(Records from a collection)
------------------------------------------------

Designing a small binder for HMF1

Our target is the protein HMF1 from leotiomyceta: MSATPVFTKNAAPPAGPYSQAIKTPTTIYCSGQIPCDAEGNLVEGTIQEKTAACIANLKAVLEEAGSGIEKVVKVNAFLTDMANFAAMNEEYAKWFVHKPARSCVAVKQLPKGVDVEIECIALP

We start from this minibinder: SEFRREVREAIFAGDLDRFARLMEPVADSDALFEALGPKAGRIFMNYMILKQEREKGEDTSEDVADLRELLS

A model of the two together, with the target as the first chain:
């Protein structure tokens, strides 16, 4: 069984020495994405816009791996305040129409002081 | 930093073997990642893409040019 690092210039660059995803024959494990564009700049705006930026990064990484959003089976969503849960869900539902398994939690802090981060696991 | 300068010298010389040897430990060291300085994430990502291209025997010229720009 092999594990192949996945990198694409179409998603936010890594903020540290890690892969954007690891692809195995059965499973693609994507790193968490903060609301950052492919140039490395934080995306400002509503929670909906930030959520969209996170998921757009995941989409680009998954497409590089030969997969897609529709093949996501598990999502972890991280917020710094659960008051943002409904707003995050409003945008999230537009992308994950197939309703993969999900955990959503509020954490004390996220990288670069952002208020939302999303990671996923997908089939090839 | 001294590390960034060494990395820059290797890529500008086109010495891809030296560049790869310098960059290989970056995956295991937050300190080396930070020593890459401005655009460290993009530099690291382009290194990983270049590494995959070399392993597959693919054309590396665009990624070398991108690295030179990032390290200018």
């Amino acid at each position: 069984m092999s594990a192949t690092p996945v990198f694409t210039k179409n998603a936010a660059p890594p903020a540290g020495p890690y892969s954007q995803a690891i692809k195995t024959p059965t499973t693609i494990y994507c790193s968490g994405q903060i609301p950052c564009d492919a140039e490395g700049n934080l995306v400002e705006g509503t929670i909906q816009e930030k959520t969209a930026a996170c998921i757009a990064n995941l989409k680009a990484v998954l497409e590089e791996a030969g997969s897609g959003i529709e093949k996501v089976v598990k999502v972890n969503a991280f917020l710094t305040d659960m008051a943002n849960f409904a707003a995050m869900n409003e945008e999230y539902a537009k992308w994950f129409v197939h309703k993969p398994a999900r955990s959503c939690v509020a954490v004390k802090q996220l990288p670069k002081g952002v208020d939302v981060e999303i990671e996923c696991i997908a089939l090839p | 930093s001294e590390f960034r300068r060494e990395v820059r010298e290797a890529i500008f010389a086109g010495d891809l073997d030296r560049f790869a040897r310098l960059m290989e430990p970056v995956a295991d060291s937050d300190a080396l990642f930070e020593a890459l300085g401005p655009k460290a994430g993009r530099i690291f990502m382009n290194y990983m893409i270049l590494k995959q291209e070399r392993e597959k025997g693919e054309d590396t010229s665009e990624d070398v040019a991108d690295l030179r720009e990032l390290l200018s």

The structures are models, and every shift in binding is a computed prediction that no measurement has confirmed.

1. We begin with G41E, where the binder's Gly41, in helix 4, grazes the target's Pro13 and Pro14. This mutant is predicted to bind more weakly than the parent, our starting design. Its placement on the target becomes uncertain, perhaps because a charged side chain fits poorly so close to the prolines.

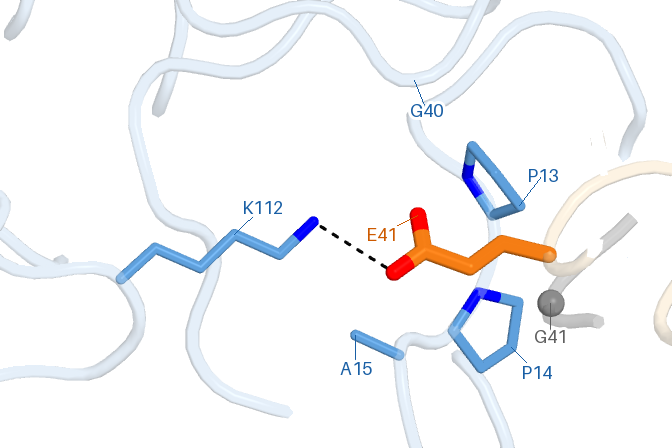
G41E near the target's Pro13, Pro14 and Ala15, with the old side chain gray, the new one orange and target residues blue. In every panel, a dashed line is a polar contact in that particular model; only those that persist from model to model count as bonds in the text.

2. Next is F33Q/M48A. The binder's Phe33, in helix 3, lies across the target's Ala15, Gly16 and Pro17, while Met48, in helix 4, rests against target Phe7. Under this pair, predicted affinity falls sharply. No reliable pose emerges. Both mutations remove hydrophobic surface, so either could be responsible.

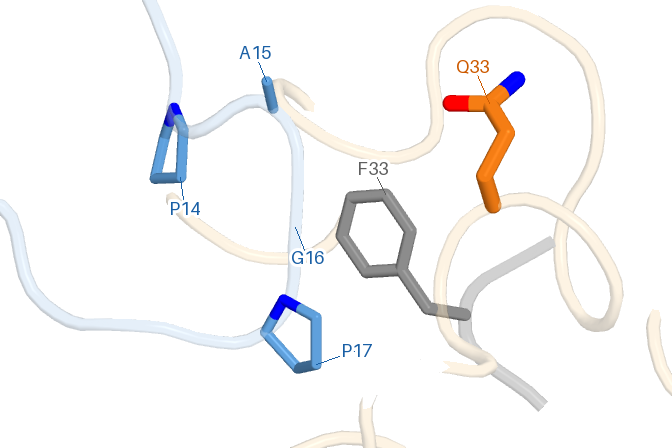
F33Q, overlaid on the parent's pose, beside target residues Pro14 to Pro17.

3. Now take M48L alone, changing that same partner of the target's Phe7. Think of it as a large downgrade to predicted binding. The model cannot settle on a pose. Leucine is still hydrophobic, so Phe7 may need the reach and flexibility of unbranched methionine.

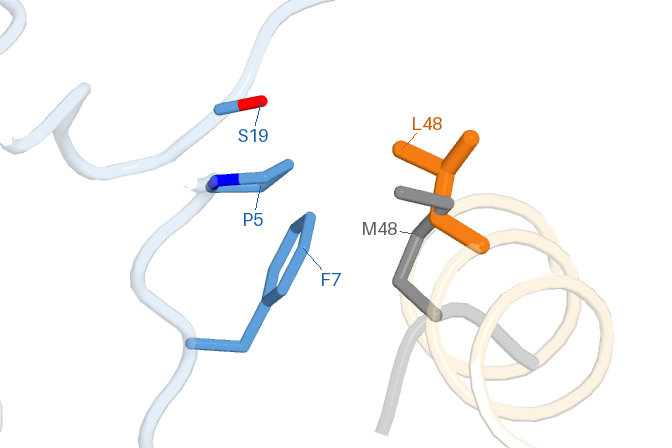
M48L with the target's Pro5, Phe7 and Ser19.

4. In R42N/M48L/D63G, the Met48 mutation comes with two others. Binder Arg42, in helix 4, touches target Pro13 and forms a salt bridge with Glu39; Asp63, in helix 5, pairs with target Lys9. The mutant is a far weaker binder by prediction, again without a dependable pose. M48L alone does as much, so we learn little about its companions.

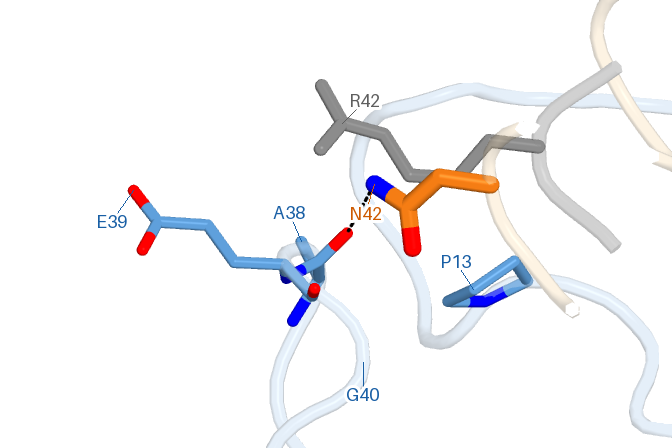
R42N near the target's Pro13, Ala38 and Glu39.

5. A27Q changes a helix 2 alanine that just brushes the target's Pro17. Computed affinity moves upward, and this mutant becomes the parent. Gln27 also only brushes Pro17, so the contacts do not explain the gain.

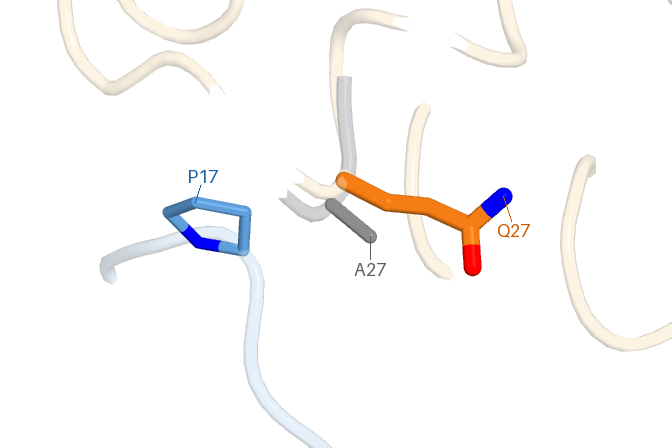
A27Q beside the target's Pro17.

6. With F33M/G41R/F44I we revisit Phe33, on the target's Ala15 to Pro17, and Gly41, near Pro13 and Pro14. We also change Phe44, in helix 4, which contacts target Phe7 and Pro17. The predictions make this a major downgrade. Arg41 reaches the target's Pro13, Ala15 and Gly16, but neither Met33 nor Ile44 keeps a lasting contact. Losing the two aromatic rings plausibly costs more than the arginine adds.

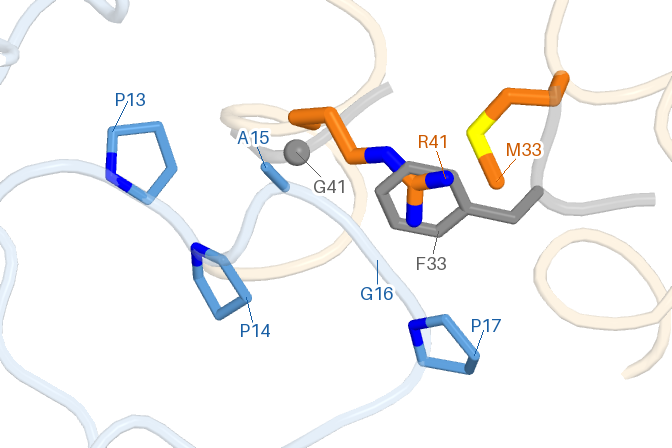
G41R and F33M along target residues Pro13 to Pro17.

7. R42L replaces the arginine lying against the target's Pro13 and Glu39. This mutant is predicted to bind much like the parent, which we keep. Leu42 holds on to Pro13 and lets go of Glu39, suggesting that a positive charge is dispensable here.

------------------------------------------------

§ Description of the task
For this exercise, reproduce exactly the lines of the records above from the one with "1. We begin" up to and including the one with "F33Q, overlaid on", without pictures.

§ Completed task
1. We begin with G41E, where the binder's Gly41, in helix 4, grazes the target's Pro13 and Pro14. This mutant is predicted to bind more weakly than the parent, our starting design. Its placement on the target becomes uncertain, perhaps because a charged side chain fits poorly so close to the prolines.

G41E near the target's Pro13, Pro14 and Ala15, with the old side chain gray, the new one orange and target residues blue. In every panel, a dashed line is a polar contact in that particular model; only those that persist from model to model count as bonds in the text.

2. Next is F33Q/M48A. The binder's Phe33, in helix 3, lies across the target's Ala15, Gly16 and Pro17, while Met48, in helix 4, rests against target Phe7. Under this pair, predicted affinity falls sharply. No reliable pose emerges. Both mutations remove hydrophobic surface, so either could be responsible.

F33Q, overlaid on the parent's pose, beside target residues Pro14 to Pro17.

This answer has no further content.